Dimanche 30 décembre 2012
Le
trou
Ces
choses rassurantes
qui me parlent de la vie
aussi bien qu'une paire de
chaussettes trouées
Bon
voyage
[Photo Marlene T.]
Samedi 29 décembre 2012
Maladie
Les
rêves n'ont pas toujours
le goût sucré
d'une nuit étoilée
Ils te font peur parfois, les rêves
et leur grandeur d'ogre vorace
ils avalent le temps que tu crois perdre
mais aucune seconde n'est jamais vaine
ni gaspillée
lorsqu'elle est passée
à respirer en direction de l'espoir
(paraît-il)
pourtant, tu te dis que le rêve
c'est comme un cancer
silencieux
qui te ronge lentement
sans jamais lâcher prise
une maladie dont tu aimerais guérir
sans chimie
ni substitut
simplement en fermant les yeux
pour voir plus près de
la réalité
Vendredi 28 décembre 2012
Microbe n°75
Ce numéro a été préparé par Jany Pineau.
Au sommaire :
Samantha Barendson
Anna de Sandre
Cathy Garcia
Isabelle Guilloteau
Virginie Holaind
Sabine Huynh
Perrine Le Querrec
Murièle Modély
Emmanuelle Pagano
Catherine Peintre
Jany Pineau
Cécile Portier
Céline Renoux
Khun San
Marlène Tissot
Jasmine Viguier Illustrations : Sabine Danzé
Les abonnés le recevront dans quelques jours.
Les abonnés « + » recevront également le 38e mi(ni)crobe signé
Murièle Modély : À LA LETTRE.
Comme d’habitude, les autres ne recevront rien !
Pour tous renseignements, contactez Eric.
Mercredi 26 décembre 2012
Piste d'envol
[Leçon de danse, Valence 2005, Photo Marlene T.]
Innocent blood
[Un texte cadeau du poète-revuiste-éditeur Walter
Ruhlmann]
Innocent Blood
for Marlene T.
She makes me think of a bird:
not one with wide wings
spanning yards when it flies.
No.
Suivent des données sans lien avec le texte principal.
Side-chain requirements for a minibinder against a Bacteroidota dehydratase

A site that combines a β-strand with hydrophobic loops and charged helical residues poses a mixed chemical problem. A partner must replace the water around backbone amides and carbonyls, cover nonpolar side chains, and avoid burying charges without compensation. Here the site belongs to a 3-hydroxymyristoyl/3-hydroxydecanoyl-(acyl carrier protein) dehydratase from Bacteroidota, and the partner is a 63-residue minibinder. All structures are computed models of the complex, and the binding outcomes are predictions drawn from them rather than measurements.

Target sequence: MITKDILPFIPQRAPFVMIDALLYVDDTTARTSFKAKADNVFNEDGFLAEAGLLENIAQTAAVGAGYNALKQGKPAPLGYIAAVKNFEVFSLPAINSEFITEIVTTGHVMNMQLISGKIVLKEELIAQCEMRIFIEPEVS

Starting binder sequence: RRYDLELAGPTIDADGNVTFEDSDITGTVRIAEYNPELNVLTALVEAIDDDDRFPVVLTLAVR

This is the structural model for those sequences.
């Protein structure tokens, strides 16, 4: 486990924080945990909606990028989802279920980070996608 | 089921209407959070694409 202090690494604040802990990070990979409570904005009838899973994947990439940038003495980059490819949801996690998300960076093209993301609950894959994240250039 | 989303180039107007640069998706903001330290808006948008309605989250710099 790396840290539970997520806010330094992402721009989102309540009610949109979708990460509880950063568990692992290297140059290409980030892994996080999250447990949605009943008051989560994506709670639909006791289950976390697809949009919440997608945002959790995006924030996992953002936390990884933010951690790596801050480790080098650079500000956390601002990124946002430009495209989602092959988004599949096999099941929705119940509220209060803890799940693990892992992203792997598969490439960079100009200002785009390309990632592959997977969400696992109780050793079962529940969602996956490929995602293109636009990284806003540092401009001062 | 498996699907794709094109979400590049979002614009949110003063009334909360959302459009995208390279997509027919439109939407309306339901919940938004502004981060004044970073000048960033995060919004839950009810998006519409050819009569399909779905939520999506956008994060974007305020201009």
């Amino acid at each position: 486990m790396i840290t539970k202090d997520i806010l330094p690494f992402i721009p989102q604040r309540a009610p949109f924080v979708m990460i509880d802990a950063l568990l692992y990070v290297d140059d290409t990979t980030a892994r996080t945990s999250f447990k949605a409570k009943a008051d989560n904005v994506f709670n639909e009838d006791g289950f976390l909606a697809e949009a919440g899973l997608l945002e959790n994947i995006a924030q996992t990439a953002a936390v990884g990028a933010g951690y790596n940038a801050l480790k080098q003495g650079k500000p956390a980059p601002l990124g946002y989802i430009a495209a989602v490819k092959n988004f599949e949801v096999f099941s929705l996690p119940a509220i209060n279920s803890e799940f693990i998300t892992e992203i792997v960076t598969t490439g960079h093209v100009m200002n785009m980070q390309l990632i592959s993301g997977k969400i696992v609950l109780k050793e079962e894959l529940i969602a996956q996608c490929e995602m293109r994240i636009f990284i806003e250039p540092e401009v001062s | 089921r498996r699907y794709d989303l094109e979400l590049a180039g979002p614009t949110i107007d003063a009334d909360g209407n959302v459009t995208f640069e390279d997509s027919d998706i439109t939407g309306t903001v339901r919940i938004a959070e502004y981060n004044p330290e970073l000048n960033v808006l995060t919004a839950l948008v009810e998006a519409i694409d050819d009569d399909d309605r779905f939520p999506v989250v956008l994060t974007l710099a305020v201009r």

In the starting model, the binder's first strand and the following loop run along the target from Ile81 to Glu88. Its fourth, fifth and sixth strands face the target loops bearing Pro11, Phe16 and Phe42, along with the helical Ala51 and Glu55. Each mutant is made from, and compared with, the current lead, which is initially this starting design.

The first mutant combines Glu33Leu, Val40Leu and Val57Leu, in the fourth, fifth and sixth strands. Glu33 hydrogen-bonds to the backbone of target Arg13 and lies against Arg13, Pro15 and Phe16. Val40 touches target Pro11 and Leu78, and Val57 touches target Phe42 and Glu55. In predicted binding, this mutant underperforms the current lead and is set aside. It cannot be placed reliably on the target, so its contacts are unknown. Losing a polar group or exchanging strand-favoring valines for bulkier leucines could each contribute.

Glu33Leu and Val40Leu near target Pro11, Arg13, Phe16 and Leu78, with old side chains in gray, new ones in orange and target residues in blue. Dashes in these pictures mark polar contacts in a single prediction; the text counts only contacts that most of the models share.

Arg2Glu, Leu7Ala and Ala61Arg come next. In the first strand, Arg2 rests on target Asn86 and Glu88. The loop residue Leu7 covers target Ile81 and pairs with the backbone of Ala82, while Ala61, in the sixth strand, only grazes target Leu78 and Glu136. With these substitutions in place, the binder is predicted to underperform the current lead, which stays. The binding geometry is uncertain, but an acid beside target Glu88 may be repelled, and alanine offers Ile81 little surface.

She hides behind her books
and she looks like a sparrow,
a robin or a swift.
She knows when seasons shift,
when time has come to play dead
or imagine the tide
invading her brain or flooding her heart.
We met through shorts and lines,
it was in Spring maybe,
this is not so clear now.
She came covered in snow,
she had written something on the back of her hands,
under her blue eyelids,
she had strange eyelashes.
She knows how to seduce me with words,
all these precious gems she affords.
Lately, the dark rhymes she sent
pierced my soul, deeper than expected,
recent feeling I resented feeling.
I don't blame her for that
she only shared her art
masterly crafted, issued from the tips
of her fingers, from the depths
of her spirits and from the strength
of her rage.
L'innocente
à Marlène T.
Elle me fait penser à un oiseau:
pas l'un de ceux aux ailes larges
à l'envergure kilométrique quand ils volent.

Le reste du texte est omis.